_MATERIAL TO PROCESS_:
________________________

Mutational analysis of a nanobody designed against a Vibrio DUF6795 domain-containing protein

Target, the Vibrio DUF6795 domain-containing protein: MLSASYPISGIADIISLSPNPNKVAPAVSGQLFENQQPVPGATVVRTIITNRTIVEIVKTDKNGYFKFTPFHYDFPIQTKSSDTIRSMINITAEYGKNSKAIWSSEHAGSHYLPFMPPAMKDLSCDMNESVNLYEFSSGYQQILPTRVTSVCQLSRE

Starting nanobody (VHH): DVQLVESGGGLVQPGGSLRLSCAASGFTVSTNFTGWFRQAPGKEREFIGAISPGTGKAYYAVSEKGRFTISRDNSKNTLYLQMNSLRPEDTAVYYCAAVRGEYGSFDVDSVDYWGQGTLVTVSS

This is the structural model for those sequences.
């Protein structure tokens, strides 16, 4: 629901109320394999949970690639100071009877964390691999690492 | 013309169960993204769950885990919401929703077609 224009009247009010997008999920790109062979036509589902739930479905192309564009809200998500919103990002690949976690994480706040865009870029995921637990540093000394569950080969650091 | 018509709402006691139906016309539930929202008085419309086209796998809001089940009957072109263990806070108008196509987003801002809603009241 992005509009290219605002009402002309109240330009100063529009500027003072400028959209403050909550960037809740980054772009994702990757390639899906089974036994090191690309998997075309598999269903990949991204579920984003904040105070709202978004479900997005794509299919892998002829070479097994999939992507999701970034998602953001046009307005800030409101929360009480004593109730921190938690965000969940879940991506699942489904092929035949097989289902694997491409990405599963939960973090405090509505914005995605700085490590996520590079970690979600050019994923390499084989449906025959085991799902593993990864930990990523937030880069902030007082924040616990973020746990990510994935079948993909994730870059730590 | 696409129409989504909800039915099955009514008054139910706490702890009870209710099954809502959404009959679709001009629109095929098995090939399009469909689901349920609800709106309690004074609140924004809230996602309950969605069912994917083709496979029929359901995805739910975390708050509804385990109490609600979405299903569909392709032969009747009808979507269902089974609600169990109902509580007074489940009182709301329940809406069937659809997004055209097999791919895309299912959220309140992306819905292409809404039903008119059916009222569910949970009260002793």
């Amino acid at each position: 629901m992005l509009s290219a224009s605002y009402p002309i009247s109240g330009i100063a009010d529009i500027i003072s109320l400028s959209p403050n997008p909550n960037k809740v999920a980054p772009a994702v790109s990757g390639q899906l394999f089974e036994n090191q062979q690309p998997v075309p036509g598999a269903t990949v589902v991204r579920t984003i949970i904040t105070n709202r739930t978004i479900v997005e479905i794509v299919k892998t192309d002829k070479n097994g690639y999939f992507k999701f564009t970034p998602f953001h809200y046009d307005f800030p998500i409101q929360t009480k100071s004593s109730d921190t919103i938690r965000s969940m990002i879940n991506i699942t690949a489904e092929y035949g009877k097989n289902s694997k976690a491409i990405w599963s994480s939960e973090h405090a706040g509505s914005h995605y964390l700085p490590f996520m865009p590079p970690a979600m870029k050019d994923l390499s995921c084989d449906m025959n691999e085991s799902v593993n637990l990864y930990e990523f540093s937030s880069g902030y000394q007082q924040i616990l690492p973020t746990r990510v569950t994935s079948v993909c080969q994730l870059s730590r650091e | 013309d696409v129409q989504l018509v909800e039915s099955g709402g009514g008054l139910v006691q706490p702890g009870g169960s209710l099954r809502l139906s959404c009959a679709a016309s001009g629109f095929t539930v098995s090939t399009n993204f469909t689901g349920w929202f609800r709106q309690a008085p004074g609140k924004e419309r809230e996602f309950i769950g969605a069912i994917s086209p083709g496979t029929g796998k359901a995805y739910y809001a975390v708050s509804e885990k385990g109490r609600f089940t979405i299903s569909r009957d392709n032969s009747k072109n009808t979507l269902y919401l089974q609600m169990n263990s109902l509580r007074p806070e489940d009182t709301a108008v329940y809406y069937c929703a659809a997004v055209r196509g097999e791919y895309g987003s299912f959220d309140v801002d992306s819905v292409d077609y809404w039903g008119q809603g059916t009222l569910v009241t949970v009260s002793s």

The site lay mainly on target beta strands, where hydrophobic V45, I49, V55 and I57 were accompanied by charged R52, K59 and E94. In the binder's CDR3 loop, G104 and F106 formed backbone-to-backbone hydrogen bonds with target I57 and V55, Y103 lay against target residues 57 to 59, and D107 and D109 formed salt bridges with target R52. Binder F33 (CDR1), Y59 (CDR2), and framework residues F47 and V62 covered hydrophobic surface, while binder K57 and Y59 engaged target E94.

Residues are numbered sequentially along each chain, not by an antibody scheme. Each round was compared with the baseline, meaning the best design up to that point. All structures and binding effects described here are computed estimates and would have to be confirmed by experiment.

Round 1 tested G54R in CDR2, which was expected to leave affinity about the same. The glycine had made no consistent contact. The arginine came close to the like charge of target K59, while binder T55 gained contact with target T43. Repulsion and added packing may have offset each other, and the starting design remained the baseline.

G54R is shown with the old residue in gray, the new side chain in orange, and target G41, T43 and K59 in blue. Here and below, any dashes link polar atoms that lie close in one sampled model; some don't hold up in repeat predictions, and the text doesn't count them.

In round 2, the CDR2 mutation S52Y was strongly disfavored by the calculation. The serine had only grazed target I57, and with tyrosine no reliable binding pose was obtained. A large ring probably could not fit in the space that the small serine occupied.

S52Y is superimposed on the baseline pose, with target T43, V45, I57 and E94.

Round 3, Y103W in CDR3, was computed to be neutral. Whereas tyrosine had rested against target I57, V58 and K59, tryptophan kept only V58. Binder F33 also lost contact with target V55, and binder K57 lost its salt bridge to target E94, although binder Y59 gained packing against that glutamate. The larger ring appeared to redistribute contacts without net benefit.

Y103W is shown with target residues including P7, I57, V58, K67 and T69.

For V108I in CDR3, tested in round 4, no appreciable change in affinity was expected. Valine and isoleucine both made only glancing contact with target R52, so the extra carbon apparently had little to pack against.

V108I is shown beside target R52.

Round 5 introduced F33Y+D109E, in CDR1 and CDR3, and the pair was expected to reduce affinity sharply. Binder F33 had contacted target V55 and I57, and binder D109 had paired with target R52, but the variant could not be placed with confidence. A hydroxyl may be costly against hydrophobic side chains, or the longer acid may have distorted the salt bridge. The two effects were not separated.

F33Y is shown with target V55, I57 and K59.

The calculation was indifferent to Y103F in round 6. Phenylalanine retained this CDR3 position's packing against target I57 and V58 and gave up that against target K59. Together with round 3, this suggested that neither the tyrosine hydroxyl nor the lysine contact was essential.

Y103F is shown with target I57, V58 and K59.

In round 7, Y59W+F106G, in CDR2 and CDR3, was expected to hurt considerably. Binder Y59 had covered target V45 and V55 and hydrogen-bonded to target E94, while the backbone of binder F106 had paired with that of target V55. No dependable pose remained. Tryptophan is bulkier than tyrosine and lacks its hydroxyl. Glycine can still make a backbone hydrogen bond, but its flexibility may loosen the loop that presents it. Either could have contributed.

________________________

_REQUIRED WORK_: All of the entries above need to be retyped exactly.

_TASK ANSWER_:
Mutational analysis of a nanobody designed against a Vibrio DUF6795 domain-containing protein

Target, the Vibrio DUF6795 domain-containing protein: MLSASYPISGIADIISLSPNPNKVAPAVSGQLFENQQPVPGATVVRTIITNRTIVEIVKTDKNGYFKFTPFHYDFPIQTKSSDTIRSMINITAEYGKNSKAIWSSEHAGSHYLPFMPPAMKDLSCDMNESVNLYEFSSGYQQILPTRVTSVCQLSRE

Starting nanobody (VHH): DVQLVESGGGLVQPGGSLRLSCAASGFTVSTNFTGWFRQAPGKEREFIGAISPGTGKAYYAVSEKGRFTISRDNSKNTLYLQMNSLRPEDTAVYYCAAVRGEYGSFDVDSVDYWGQGTLVTVSS

This is the structural model for those sequences.
């Protein structure tokens, strides 16, 4: 629901109320394999949970690639100071009877964390691999690492 | 013309169960993204769950885990919401929703077609 224009009247009010997008999920790109062979036509589902739930479905192309564009809200998500919103990002690949976690994480706040865009870029995921637990540093000394569950080969650091 | 018509709402006691139906016309539930929202008085419309086209796998809001089940009957072109263990806070108008196509987003801002809603009241 992005509009290219605002009402002309109240330009100063529009500027003072400028959209403050909550960037809740980054772009994702990757390639899906089974036994090191690309998997075309598999269903990949991204579920984003904040105070709202978004479900997005794509299919892998002829070479097994999939992507999701970034998602953001046009307005800030409101929360009480004593109730921190938690965000969940879940991506699942489904092929035949097989289902694997491409990405599963939960973090405090509505914005995605700085490590996520590079970690979600050019994923390499084989449906025959085991799902593993990864930990990523937030880069902030007082924040616990973020746990990510994935079948993909994730870059730590 | 696409129409989504909800039915099955009514008054139910706490702890009870209710099954809502959404009959679709001009629109095929098995090939399009469909689901349920609800709106309690004074609140924004809230996602309950969605069912994917083709496979029929359901995805739910975390708050509804385990109490609600979405299903569909392709032969009747009808979507269902089974609600169990109902509580007074489940009182709301329940809406069937659809997004055209097999791919895309299912959220309140992306819905292409809404039903008119059916009222569910949970009260002793």
């Amino acid at each position: 629901m992005l509009s290219a224009s605002y009402p002309i009247s109240g330009i100063a009010d529009i500027i003072s109320l400028s959209p403050n997008p909550n960037k809740v999920a980054p772009a994702v790109s990757g390639q899906l394999f089974e036994n090191q062979q690309p998997v075309p036509g598999a269903t990949v589902v991204r579920t984003i949970i904040t105070n709202r739930t978004i479900v997005e479905i794509v299919k892998t192309d002829k070479n097994g690639y999939f992507k999701f564009t970034p998602f953001h809200y046009d307005f800030p998500i409101q929360t009480k100071s004593s109730d921190t919103i938690r965000s969940m990002i879940n991506i699942t690949a489904e092929y035949g009877k097989n289902s694997k976690a491409i990405w599963s994480s939960e973090h405090a706040g509505s914005h995605y964390l700085p490590f996520m865009p590079p970690a979600m870029k050019d994923l390499s995921c084989d449906m025959n691999e085991s799902v593993n637990l990864y930990e990523f540093s937030s880069g902030y000394q007082q924040i616990l690492p973020t746990r990510v569950t994935s079948v993909c080969q994730l870059s730590r650091e | 013309d696409v129409q989504l018509v909800e039915s099955g709402g009514g008054l139910v006691q706490p702890g009870g169960s209710l099954r809502l139906s959404c009959a679709a016309s001009g629109f095929t539930v098995s090939t399009n993204f469909t689901g349920w929202f609800r709106q309690a008085p004074g609140k924004e419309r809230e996602f309950i769950g969605a069912i994917s086209p083709g496979t029929g796998k359901a995805y739910y809001a975390v708050s509804e885990k385990g109490r609600f089940t979405i299903s569909r009957d392709n032969s009747k072109n009808t979507l269902y919401l089974q609600m169990n263990s109902l509580r007074p806070e489940d009182t709301a108008v329940y809406y069937c929703a659809a997004v055209r196509g097999e791919y895309g987003s299912f959220d309140v801002d992306s819905v292409d077609y809404w039903g008119q809603g059916t009222l569910v009241t949970v009260s002793s």

The site lay mainly on target beta strands, where hydrophobic V45, I49, V55 and I57 were accompanied by charged R52, K59 and E94. In the binder's CDR3 loop, G104 and F106 formed backbone-to-backbone hydrogen bonds with target I57 and V55, Y103 lay against target residues 57 to 59, and D107 and D109 formed salt bridges with target R52. Binder F33 (CDR1), Y59 (CDR2), and framework residues F47 and V62 covered hydrophobic surface, while binder K57 and Y59 engaged target E94.

Residues are numbered sequentially along each chain, not by an antibody scheme. Each round was compared with the baseline, meaning the best design up to that point. All structures and binding effects described here are computed estimates and would have to be confirmed by experiment.

Round 1 tested G54R in CDR2, which was expected to leave affinity about the same. The glycine had made no consistent contact. The arginine came close to the like charge of target K59, while binder T55 gained contact with target T43. Repulsion and added packing may have offset each other, and the starting design remained the baseline.

G54R is shown with the old residue in gray, the new side chain in orange, and target G41, T43 and K59 in blue. Here and below, any dashes link polar atoms that lie close in one sampled model; some don't hold up in repeat predictions, and the text doesn't count them.

In round 2, the CDR2 mutation S52Y was strongly disfavored by the calculation. The serine had only grazed target I57, and with tyrosine no reliable binding pose was obtained. A large ring probably could not fit in the space that the small serine occupied.

S52Y is superimposed on the baseline pose, with target T43, V45, I57 and E94.

Round 3, Y103W in CDR3, was computed to be neutral. Whereas tyrosine had rested against target I57, V58 and K59, tryptophan kept only V58. Binder F33 also lost contact with target V55, and binder K57 lost its salt bridge to target E94, although binder Y59 gained packing against that glutamate. The larger ring appeared to redistribute contacts without net benefit.

Y103W is shown with target residues including P7, I57, V58, K67 and T69.

For V108I in CDR3, tested in round 4, no appreciable change in affinity was expected. Valine and isoleucine both made only glancing contact with target R52, so the extra carbon apparently had little to pack against.

V108I is shown beside target R52.

Round 5 introduced F33Y+D109E, in CDR1 and CDR3, and the pair was expected to reduce affinity sharply. Binder F33 had contacted target V55 and I57, and binder D109 had paired with target R52, but the variant could not be placed with confidence. A hydroxyl may be costly against hydrophobic side chains, or the longer acid may have distorted the salt bridge. The two effects were not separated.

F33Y is shown with target V55, I57 and K59.

The calculation was indifferent to Y103F in round 6. Phenylalanine retained this CDR3 position's packing against target I57 and V58 and gave up that against target K59. Together with round 3, this suggested that neither the tyrosine hydroxyl nor the lysine contact was essential.

Y103F is shown with target I57, V58 and K59.

In round 7, Y59W+F106G, in CDR2 and CDR3, was expected to hurt considerably. Binder Y59 had covered target V45 and V55 and hydrogen-bonded to target E94, while the backbone of binder F106 had paired with that of target V55. No dependable pose remained. Tryptophan is bulkier than tyrosine and lacks its hydroxyl. Glycine can still make a backbone hydrogen bond, but its flexibility may loosen the loop that presents it. Either could have contributed.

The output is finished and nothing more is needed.